When it came to Grace and this vast, profound tenderness, he felt like the greenest of rookies soloing for the first time.
All he knew is that he had held her in his arms all night long as she slept and hadn’t wanted to let her free. He didn’t know what had happened to the anxiety he had always felt before at the idea of settling in to forever with a woman.
He just knew he wanted to hold her like this for the rest of their lives, to watch over her if she’d let him and do all he could to bring that soft, fleeting smile to her face.
He knew she cared about him. He could see the softness in her eyes when she looked at him, and the trust there humbled him.
She probably had no idea she did it, but when she slept, she clung to him as if he was the only thing standing between her and a turbulent, untamed ocean.
He loved it.
And he loved her.
He adored everything about her, from the little frown that furrowed her forehead whenever she worked on that quilted thingy to the strong core of courage inside her to that sly, quicksilver sense of humor that sometimes sneaked out, surprising both of them.

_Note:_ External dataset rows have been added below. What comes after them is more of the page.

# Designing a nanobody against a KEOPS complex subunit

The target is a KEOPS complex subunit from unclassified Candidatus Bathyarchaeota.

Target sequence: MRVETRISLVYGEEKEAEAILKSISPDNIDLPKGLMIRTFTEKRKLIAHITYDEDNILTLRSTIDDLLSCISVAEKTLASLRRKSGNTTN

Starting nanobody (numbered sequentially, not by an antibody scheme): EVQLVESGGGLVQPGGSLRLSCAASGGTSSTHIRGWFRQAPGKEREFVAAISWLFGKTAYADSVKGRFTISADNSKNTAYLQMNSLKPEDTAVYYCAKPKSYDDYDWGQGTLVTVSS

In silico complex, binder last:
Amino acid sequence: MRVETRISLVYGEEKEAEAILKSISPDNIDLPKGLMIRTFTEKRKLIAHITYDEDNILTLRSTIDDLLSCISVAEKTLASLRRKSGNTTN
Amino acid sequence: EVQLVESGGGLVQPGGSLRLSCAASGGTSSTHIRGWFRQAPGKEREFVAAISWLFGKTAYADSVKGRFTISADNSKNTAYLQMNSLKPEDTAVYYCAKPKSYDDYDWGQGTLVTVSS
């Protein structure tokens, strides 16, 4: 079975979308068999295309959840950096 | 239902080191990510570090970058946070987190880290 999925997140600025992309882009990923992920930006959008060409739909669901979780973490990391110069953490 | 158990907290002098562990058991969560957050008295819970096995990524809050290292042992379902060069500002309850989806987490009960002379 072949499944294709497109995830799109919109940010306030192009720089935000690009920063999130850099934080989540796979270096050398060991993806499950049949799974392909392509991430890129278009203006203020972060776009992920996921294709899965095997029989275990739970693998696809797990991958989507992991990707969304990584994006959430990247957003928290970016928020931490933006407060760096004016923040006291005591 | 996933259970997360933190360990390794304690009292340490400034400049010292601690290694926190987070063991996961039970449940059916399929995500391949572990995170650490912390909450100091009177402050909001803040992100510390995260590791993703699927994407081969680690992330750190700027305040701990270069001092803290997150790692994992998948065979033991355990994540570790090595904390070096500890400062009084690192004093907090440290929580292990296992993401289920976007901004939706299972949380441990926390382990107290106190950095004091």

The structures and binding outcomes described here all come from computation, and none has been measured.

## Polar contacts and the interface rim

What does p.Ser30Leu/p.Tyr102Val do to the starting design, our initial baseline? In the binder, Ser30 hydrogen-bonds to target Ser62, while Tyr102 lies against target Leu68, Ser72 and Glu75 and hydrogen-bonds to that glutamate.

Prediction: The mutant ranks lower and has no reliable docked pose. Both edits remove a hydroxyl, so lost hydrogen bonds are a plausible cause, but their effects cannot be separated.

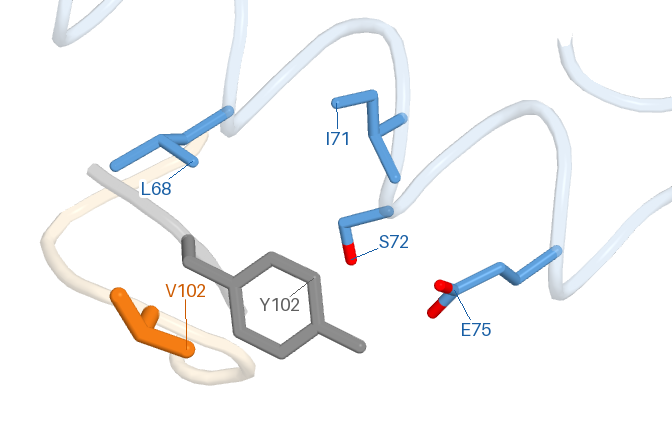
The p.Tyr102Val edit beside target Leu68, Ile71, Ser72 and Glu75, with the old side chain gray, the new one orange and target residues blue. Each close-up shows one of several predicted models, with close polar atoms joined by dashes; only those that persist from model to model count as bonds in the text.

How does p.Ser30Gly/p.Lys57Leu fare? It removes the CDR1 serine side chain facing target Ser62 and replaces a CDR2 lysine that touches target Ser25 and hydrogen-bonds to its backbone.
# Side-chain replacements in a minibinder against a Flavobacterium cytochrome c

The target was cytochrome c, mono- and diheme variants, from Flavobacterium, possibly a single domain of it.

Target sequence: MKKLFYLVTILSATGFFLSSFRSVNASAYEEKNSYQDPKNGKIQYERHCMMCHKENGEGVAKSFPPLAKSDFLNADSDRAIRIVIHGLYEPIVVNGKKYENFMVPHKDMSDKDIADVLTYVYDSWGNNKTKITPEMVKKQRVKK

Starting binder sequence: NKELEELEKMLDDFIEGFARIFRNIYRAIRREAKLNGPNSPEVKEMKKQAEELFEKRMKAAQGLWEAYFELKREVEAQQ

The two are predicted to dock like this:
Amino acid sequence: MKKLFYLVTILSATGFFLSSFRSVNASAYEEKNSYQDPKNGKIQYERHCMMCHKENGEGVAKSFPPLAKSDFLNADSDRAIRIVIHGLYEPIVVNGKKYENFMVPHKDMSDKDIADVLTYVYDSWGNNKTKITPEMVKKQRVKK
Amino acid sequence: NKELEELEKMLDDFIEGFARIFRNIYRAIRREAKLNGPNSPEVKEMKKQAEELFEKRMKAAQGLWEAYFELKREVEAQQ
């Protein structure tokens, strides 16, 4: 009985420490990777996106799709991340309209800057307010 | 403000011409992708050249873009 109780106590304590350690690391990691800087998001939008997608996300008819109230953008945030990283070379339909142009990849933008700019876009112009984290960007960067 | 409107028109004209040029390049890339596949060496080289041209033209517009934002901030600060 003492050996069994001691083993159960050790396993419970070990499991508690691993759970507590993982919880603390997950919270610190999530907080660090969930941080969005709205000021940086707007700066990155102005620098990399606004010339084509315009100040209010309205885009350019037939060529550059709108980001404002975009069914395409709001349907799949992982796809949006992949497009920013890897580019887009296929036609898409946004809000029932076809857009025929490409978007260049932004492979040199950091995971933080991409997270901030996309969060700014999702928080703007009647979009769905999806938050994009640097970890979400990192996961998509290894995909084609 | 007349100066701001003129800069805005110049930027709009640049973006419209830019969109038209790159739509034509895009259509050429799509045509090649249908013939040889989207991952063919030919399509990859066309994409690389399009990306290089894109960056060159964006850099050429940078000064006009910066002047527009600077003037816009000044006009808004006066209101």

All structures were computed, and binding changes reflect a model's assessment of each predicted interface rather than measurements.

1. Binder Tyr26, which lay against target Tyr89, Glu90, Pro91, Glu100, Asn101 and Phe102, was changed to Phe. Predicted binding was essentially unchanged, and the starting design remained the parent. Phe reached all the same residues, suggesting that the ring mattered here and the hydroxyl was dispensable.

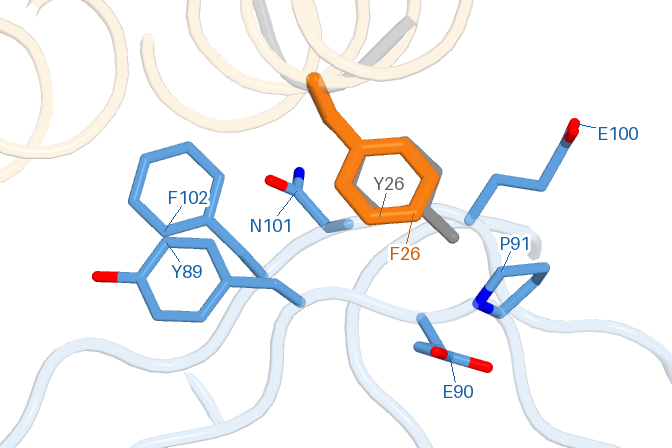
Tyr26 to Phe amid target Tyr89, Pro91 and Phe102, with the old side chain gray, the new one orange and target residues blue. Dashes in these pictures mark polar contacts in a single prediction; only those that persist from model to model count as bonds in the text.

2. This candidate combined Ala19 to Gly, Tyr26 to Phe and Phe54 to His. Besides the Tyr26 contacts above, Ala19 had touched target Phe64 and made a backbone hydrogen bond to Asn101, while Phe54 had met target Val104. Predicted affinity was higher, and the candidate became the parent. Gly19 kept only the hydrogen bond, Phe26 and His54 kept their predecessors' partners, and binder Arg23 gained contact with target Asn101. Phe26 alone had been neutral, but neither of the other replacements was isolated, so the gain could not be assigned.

He loved her as he had believed he would never love a woman, and he couldn’t imagine anything more perfect than spending the rest of his life watching for that sense of humor to erupt.
While he steered with one hand around the curving road toward home, he felt in the pocket of his leather jacket with the other to find the jeweler’s box there.
The square, satiny package he’d driven over to Seattle to buy probably should have reassured him, but all he felt were these raw, cold nerves.
He was rushing things. He knew damn well he was moving faster than she would find comfortable. She still had issues to work through about her daughter’s death, issues of guilt and accountability and grief.
And then there was Emma.
He frowned as he pulled the car into the driveway.
Emma.
What the hell did he think he was doing? Grace wouldn’t let Emma close enough even to get to know her, forget about coming to care about her enough to take on mothering her.
The minute he pulled out the ring, she would take off faster than the Concorde. He knew damn well that’s what she would do. His Grace had the most finely honed fight-or-flight instinct he’d ever seen, and in this case, he didn’t have the slightest doubt which one she would chose.